Акакий попятился. Но Калокир задержал его:
— Она знает о побеге булгарина?
— Да, ей известно. Мне лучник сообщил, будто люди слышали, как Велко крикнул напоследок: «Голубка, я вернусь и всё равно спасу тебя!» Велко, говорят, настырный малый. А она, твоя Мария, как я догадался, в седле молилась за него. Я ехал рядом и слышал. Ещё упоминала чьё-то имя.
— Милчо из Карвуны! — предположил динат, похолодев. — Так всегда называет себя перед варварами Блуд. Неужели и он… Блуд красив…
— Нет, господин, Мария ненавидит Блуда, им подружиться невозможно. Да и не Милчо вовсе поминала она, а.» дай бог памяти… какого-то Булея. Или Пулеха. Нет, нет, Улебия как будто. Языческого идола, возможно. Тьфу.
— Голубкой, значит, обзывал… — Динат вскочил, зачем-то вдруг плотно затворил окно. — Грозился, висельник, снова вернуться в кастрон за нею?
— Да, он такой. Ведь ежели, к примеру…
— Пшел во-о-он!
Тяжёлый пестик полетел в уже захлопнувшуюся дверь.
Не меньше получаса шагал Калокир из угла в угол, оглашая проклятиями гулкие своды верхнего зала, пинал валявшиеся подушки, вазы и кувшины, скамью и даже массивный постамент Атланта, державшего круглый аквариум с пёстрыми рыбками.
Внезапно внимание дината привлекли приветственные возгласы внешней охраны. На цыпочках, быдто его могли заметить или услыхать снаружи, подкрался он к окну и разглядел сквозь решётку, как часовые, ловя поводья, помогают спешиться группе всадников.

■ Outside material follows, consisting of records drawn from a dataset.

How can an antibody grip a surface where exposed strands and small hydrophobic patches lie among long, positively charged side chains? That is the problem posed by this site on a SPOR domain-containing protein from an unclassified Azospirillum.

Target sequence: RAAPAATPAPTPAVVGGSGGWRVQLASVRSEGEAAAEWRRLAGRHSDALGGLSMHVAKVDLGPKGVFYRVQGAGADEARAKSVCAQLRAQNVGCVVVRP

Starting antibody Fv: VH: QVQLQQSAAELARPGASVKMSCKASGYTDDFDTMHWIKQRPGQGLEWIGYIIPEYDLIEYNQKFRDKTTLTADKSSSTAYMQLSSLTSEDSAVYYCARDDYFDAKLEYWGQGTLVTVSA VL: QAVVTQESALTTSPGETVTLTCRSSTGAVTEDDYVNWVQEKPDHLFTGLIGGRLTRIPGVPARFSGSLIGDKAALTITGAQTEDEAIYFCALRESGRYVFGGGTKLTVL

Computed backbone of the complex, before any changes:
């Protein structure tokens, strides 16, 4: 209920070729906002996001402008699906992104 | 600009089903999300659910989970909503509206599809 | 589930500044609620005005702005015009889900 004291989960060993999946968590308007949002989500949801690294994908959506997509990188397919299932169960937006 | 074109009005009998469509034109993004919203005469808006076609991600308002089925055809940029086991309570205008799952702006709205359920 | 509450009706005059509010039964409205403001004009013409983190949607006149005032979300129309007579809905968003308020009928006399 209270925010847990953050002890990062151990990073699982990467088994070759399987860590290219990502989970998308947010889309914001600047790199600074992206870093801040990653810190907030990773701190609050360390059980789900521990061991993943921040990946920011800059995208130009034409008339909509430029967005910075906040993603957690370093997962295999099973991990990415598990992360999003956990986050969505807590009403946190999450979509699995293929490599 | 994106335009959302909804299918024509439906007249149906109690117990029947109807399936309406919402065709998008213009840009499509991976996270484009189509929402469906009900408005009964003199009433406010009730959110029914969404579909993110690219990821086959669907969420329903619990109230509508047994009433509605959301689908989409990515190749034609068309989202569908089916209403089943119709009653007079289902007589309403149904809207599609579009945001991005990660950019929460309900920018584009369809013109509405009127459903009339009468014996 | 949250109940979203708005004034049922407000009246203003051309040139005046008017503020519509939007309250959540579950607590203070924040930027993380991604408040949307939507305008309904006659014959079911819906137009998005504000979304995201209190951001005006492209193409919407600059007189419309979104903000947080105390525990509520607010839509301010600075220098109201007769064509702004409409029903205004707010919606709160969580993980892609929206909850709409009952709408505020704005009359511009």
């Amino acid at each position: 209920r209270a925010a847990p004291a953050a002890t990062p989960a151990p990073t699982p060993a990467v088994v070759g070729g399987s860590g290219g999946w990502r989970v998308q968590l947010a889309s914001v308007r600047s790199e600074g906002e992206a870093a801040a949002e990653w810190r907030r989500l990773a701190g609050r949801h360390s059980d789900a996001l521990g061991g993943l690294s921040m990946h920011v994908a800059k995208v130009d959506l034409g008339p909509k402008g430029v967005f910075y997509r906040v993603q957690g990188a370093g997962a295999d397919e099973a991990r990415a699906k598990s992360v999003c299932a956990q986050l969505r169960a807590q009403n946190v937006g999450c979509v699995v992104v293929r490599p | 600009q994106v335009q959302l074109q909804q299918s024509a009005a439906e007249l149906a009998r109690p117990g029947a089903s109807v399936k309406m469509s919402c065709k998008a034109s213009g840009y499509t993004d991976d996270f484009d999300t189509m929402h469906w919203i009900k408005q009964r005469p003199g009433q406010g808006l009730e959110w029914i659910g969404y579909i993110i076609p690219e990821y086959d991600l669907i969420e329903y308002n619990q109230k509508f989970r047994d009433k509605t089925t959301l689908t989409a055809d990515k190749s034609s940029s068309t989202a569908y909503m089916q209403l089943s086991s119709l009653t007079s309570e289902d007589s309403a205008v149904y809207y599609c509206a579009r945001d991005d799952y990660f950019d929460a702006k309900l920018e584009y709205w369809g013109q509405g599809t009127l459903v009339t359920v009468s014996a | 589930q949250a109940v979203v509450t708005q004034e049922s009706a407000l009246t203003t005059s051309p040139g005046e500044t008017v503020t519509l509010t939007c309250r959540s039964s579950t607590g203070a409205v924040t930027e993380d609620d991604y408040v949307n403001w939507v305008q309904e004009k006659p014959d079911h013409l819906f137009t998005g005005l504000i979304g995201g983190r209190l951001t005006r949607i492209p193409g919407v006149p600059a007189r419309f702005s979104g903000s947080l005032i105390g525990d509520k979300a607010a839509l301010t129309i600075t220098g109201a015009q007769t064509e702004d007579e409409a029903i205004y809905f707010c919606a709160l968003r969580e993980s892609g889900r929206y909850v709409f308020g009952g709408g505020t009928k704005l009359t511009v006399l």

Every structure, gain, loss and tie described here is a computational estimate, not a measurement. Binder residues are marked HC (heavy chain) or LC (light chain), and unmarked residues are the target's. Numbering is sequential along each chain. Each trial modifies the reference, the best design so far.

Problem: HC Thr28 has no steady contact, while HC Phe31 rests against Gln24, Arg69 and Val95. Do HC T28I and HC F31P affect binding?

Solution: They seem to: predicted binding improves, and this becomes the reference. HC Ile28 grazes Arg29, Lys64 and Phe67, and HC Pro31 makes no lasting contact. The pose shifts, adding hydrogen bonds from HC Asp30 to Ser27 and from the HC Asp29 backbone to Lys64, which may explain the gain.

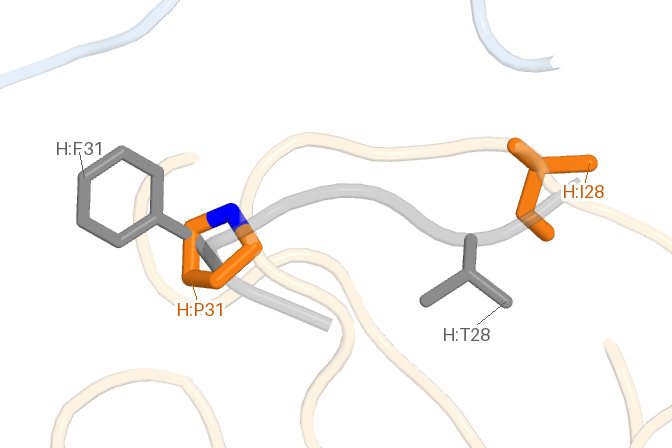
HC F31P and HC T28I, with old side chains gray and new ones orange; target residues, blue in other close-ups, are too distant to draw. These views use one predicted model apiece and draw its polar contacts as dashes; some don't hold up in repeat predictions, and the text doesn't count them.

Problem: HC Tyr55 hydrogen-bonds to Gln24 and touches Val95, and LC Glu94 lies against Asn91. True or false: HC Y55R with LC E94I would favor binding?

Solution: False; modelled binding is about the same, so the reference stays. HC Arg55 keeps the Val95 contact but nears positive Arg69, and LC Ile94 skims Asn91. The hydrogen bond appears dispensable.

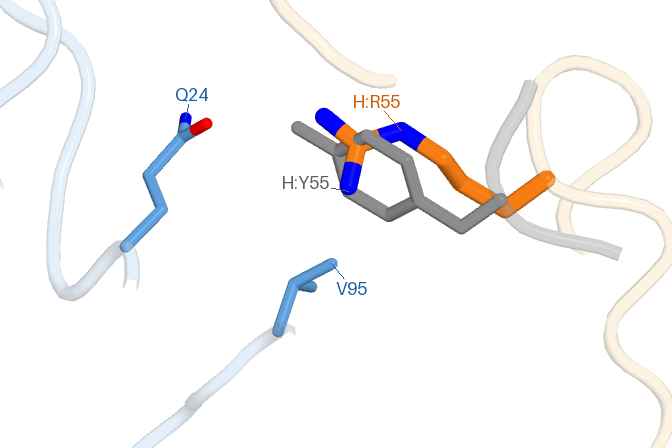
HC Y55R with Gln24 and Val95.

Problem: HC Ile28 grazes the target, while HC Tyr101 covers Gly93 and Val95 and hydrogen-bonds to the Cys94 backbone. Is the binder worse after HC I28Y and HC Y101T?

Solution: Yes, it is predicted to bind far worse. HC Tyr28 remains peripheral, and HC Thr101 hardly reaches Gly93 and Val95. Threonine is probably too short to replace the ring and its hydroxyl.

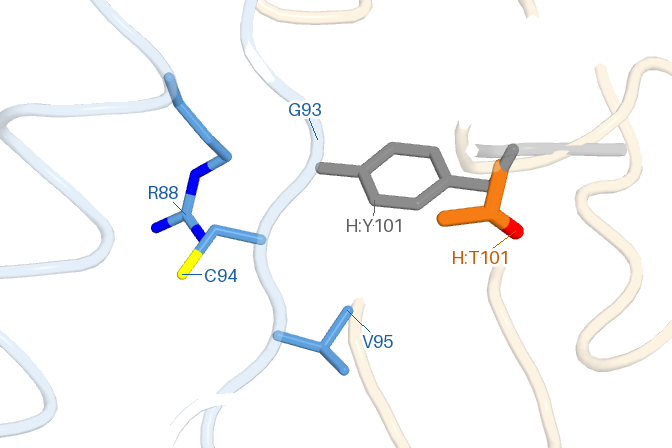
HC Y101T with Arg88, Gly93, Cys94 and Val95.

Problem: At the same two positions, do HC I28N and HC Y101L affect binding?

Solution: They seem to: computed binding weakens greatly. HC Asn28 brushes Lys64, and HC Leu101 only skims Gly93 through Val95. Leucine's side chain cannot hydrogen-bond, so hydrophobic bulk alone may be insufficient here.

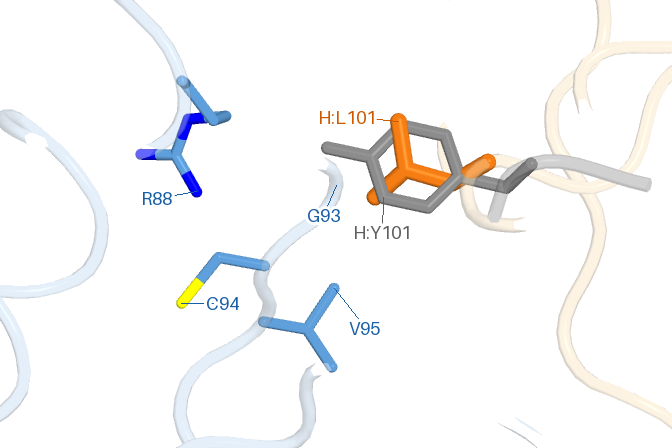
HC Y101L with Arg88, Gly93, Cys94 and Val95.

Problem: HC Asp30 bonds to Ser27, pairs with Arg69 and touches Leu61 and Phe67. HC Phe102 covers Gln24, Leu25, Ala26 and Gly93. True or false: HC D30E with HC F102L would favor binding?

По расцвеченным султанчиками на шлемах и по чешуйчатым стальным наплечникам, напоминавшим раковые шейки, он узнал своих местных опекунов: почтенного хилиарха Гекателия и таксиарха[43] с незапоминающимся именем. Прочие четверо были сопровождающими лакеями или оруженосцами налегке, они остались при лошадях, в то время как хилиарх с таксиархом, обнажив головы, ступили во дворец.
Так же крадучись Калокир устремился к ковру на стене, сдёрнул первый попавшийся меч, выхватил из настольной шкатулки несколько свечек и, подбрасывая одну за другой, принялся рубить их на лету.
Мелодично звякнул висячий колокольчик, в дверную щель просунулась голова Акакия.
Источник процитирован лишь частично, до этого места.